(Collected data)
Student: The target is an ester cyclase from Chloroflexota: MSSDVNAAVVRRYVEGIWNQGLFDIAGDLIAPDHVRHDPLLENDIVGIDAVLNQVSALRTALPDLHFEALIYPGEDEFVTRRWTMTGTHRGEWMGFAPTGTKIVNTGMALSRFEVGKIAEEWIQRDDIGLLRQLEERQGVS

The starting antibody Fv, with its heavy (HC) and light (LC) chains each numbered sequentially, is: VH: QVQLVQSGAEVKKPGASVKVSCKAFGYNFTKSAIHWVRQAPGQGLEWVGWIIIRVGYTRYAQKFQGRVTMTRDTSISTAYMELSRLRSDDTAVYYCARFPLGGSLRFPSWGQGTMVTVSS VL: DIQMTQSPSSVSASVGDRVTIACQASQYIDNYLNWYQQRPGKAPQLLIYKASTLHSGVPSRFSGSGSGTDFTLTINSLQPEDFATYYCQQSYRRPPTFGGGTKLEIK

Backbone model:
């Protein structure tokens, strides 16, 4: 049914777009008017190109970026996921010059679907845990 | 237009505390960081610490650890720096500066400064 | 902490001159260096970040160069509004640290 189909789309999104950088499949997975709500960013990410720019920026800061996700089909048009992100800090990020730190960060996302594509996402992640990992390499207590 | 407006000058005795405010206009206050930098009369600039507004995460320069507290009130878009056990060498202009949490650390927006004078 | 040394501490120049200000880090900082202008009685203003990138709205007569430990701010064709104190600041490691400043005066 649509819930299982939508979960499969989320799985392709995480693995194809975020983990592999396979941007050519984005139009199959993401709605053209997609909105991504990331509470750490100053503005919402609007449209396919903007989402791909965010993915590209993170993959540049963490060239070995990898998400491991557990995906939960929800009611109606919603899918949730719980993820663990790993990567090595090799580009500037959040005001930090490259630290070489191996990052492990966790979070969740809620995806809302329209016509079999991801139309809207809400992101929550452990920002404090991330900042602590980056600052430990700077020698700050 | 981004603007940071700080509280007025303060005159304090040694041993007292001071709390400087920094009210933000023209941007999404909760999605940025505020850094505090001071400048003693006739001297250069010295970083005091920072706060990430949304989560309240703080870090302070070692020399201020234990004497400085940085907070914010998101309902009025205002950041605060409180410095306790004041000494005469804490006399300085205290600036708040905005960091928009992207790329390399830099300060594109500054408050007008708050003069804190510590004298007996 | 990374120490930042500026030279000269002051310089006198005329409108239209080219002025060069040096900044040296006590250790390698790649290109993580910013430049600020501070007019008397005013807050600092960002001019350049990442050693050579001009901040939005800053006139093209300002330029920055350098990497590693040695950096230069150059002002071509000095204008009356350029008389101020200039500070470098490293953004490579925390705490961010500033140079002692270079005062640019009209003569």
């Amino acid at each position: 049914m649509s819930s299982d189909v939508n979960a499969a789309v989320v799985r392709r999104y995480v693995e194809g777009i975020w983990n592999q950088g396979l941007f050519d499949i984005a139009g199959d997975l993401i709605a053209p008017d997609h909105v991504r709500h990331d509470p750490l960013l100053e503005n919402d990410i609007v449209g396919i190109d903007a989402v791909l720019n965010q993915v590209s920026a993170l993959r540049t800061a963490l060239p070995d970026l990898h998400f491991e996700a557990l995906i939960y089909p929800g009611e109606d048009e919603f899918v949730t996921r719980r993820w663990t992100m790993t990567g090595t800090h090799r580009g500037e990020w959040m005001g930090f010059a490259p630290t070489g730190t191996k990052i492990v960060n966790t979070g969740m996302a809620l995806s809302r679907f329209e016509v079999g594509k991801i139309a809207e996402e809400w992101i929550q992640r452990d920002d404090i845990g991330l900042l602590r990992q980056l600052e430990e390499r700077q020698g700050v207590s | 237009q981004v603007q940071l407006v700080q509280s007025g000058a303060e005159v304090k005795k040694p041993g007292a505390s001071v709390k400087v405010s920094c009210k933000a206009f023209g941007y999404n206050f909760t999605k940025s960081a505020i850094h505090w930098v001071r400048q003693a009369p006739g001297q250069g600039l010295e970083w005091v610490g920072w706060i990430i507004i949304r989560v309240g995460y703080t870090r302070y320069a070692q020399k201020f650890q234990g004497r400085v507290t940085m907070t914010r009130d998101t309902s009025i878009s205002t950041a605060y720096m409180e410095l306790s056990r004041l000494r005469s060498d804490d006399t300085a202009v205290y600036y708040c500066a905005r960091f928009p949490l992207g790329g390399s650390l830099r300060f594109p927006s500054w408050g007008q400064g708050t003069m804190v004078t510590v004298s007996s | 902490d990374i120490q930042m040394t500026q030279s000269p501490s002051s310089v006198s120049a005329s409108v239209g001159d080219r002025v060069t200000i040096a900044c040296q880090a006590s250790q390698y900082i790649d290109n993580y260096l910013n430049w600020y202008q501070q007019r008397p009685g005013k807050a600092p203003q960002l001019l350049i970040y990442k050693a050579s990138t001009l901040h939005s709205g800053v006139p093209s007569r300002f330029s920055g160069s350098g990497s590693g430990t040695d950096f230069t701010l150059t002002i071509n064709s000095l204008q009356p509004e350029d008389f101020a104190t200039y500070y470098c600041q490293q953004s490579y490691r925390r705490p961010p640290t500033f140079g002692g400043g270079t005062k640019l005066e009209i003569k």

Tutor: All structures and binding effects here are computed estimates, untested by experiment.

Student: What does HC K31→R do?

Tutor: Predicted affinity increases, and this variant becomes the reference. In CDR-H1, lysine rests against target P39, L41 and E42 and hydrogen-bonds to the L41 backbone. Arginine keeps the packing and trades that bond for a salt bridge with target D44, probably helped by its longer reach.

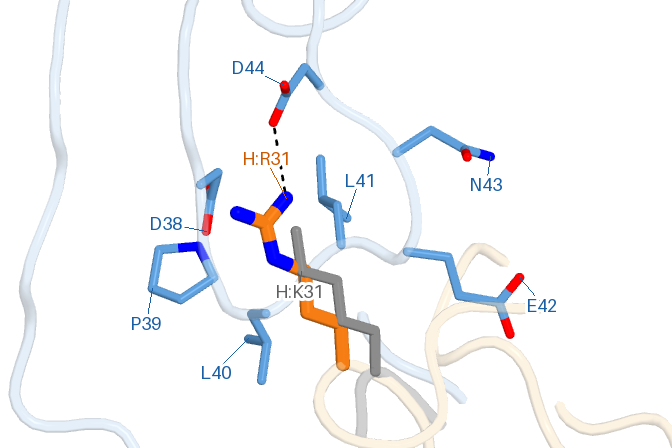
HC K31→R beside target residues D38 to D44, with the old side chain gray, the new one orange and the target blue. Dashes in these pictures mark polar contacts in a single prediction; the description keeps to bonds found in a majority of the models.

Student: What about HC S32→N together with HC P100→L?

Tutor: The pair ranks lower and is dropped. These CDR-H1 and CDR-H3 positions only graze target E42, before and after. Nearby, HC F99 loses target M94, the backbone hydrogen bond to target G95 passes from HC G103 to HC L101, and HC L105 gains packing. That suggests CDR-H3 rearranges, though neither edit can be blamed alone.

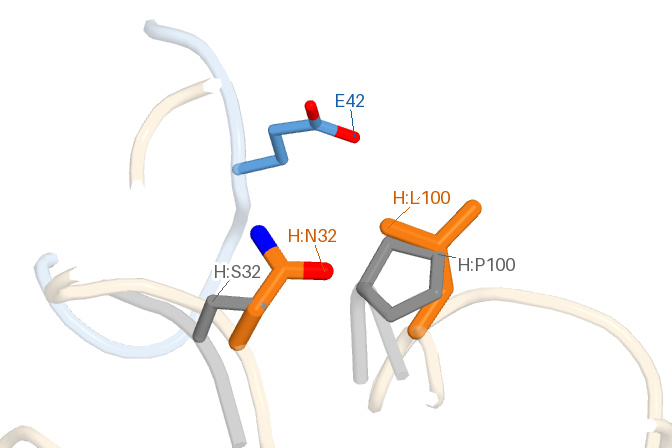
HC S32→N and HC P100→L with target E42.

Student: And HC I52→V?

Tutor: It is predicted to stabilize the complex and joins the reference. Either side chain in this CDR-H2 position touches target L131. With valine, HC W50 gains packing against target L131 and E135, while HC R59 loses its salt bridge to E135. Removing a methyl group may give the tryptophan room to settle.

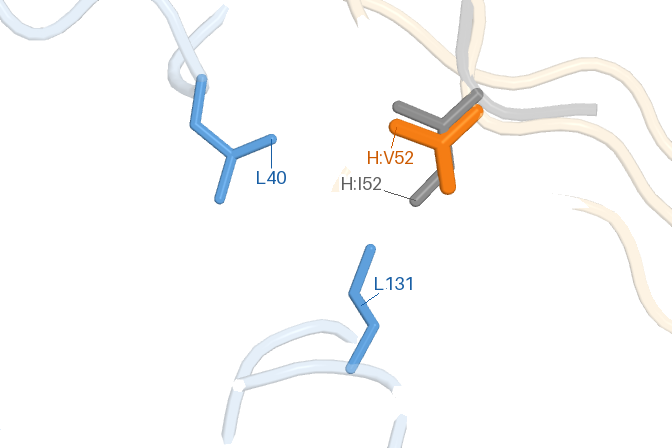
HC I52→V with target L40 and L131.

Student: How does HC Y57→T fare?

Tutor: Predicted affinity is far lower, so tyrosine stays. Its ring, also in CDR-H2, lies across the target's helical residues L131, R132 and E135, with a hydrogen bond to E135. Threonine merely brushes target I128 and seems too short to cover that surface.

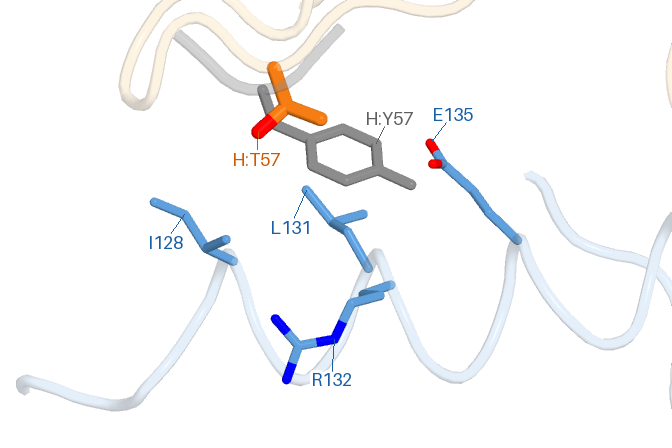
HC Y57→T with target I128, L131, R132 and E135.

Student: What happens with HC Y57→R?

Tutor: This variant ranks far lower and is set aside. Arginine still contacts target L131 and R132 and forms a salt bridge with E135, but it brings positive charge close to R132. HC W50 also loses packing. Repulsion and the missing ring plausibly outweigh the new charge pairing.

- _Work required_
Search the data for the string "Student" and copy each line where it appears.

- _Solution to this problem_
Student: The target is an ester cyclase from Chloroflexota: MSSDVNAAVVRRYVEGIWNQGLFDIAGDLIAPDHVRHDPLLENDIVGIDAVLNQVSALRTALPDLHFEALIYPGEDEFVTRRWTMTGTHRGEWMGFAPTGTKIVNTGMALSRFEVGKIAEEWIQRDDIGLLRQLEERQGVS
Student: What does HC K31→R do?
Student: What about HC S32→N together with HC P100→L?
Student: And HC I52→V?
Student: How does HC Y57→T fare?
Student: What happens with HC Y57→R?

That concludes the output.